START THE DATA
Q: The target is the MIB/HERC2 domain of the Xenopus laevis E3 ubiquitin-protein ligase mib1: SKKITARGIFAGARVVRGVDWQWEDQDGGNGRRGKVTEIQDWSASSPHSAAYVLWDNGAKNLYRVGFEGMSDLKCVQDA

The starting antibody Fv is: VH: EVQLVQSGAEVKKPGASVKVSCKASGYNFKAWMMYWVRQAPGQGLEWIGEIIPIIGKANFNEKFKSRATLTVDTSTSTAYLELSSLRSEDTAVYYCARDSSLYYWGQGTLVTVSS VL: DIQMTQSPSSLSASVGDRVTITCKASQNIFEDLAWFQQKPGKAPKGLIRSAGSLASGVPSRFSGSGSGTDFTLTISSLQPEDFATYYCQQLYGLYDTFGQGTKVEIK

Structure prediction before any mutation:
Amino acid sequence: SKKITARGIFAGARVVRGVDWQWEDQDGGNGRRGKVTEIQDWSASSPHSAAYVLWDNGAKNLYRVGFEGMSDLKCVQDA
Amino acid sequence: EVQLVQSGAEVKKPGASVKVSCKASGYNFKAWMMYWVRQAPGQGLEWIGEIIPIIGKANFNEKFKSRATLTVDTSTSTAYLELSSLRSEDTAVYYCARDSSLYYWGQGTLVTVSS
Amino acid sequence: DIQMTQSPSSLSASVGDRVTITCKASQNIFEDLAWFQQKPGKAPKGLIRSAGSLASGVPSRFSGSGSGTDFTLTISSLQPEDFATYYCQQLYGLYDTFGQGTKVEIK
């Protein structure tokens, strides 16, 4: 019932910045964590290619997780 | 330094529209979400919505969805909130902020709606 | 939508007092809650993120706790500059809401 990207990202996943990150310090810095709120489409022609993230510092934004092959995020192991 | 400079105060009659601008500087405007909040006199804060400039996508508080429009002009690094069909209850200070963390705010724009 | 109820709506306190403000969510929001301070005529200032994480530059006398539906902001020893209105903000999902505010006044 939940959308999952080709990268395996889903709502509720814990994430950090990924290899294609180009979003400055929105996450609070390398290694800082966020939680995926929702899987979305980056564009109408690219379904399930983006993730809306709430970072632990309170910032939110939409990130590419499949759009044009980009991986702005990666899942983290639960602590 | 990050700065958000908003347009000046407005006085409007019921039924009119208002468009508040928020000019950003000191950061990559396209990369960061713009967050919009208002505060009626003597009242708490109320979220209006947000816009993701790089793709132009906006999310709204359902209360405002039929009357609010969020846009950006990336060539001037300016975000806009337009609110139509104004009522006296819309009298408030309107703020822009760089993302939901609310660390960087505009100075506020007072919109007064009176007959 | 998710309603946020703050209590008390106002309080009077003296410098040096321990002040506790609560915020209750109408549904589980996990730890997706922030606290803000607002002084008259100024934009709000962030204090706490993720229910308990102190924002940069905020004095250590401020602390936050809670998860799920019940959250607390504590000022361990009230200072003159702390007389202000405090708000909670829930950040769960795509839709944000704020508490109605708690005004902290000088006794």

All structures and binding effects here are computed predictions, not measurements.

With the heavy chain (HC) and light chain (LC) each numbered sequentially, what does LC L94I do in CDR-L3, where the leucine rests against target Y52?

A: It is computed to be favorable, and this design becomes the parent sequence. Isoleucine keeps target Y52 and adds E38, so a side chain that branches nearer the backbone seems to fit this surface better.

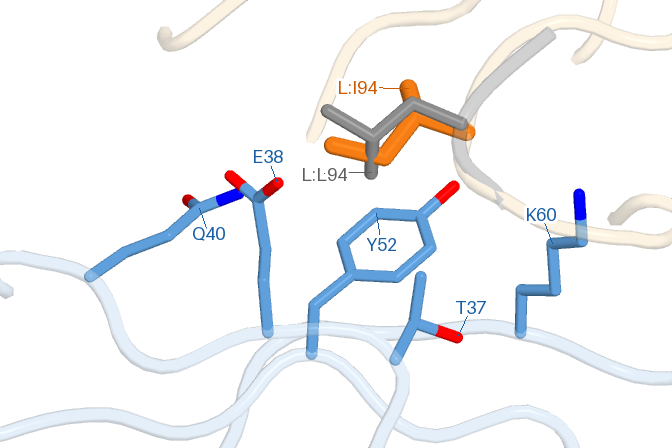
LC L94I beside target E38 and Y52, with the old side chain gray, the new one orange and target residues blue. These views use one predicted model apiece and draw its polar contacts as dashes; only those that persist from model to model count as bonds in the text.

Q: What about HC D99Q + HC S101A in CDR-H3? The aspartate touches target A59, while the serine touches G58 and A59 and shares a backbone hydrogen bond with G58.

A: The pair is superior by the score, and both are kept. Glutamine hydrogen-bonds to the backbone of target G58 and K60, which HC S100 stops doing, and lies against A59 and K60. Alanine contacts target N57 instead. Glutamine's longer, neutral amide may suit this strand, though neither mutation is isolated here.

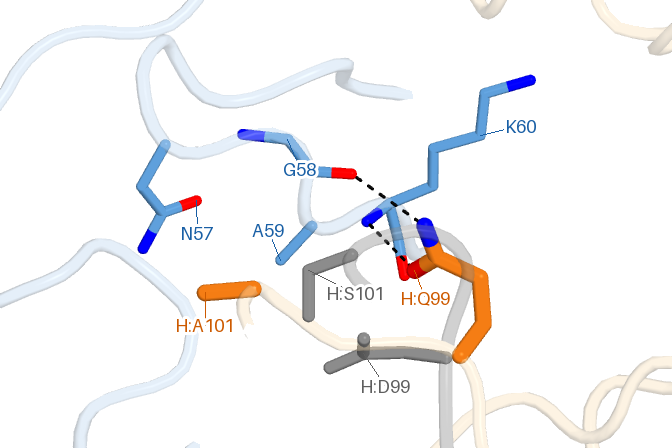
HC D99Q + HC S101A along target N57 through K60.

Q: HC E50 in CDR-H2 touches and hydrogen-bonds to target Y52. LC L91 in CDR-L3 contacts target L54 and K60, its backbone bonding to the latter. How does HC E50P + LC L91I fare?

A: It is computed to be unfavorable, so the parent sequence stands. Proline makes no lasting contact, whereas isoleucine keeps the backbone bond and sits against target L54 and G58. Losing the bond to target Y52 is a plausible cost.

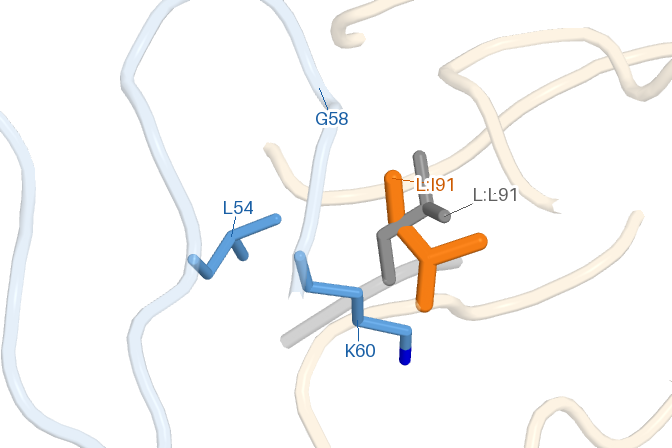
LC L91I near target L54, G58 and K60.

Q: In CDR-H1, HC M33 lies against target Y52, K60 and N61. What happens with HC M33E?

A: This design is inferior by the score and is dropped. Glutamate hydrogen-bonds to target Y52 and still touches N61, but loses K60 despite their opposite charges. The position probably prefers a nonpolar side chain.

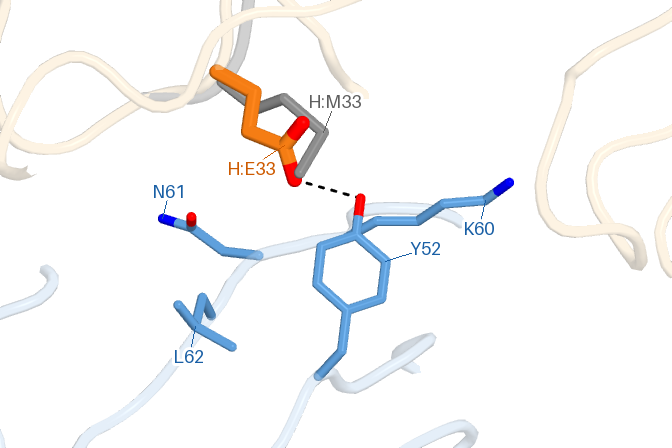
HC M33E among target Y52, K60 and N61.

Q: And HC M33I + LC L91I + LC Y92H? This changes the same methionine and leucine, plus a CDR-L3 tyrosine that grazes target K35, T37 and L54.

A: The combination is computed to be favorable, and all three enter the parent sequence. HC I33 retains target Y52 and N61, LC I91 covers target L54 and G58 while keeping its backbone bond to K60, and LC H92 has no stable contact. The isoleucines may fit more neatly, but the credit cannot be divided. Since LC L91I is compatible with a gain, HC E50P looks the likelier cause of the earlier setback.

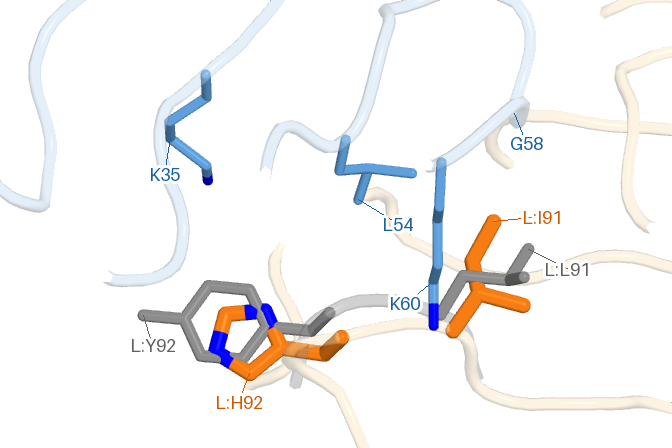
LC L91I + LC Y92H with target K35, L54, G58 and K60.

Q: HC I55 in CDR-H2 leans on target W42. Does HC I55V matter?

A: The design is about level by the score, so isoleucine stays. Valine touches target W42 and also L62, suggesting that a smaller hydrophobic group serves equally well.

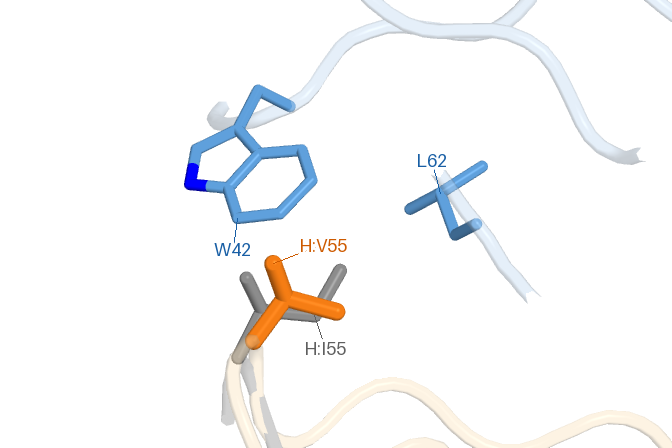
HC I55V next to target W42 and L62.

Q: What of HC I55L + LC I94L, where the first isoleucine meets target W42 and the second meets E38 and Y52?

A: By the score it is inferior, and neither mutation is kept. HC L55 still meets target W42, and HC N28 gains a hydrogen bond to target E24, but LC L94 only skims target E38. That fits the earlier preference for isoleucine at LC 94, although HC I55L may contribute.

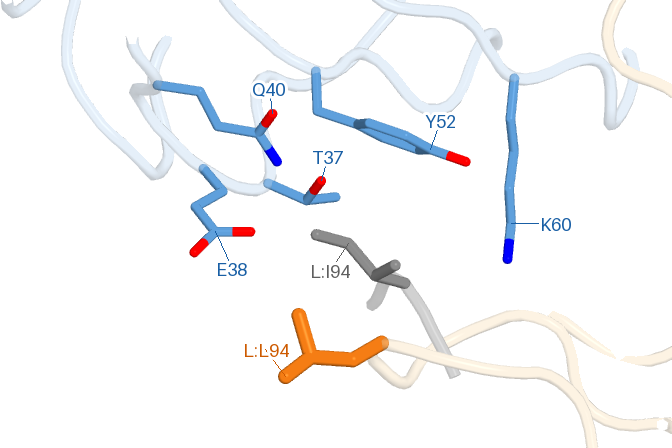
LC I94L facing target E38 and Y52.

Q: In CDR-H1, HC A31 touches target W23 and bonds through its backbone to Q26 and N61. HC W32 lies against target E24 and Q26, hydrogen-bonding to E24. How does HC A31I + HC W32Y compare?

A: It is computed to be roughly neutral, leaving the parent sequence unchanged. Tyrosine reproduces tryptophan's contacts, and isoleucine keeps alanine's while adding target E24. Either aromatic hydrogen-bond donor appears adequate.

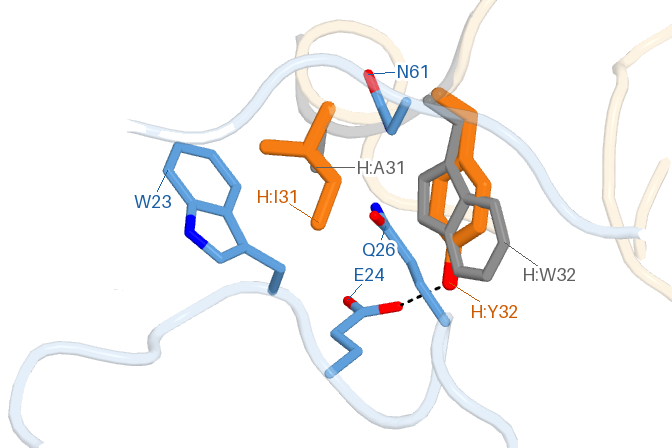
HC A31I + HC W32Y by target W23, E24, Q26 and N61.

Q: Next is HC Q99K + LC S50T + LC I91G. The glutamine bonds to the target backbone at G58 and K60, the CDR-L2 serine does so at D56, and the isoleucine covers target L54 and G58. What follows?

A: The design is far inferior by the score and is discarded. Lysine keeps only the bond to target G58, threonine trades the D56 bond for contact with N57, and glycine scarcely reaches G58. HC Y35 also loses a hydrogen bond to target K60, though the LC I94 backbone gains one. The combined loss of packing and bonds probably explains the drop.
END THE DATA
_REQUIRED WORK_:
Where a line of the data holds the word "serine", copy that line.

_WRITTEN RESPONSE_:
Q: What about HC D99Q + HC S101A in CDR-H3? The aspartate touches target A59, while the serine touches G58 and A59 and shares a backbone hydrogen bond with G58.
Q: Next is HC Q99K + LC S50T + LC I91G. The glutamine bonds to the target backbone at G58 and K60, the CDR-L2 serine does so at D56, and the isoleucine covers target L54 and G58. What follows?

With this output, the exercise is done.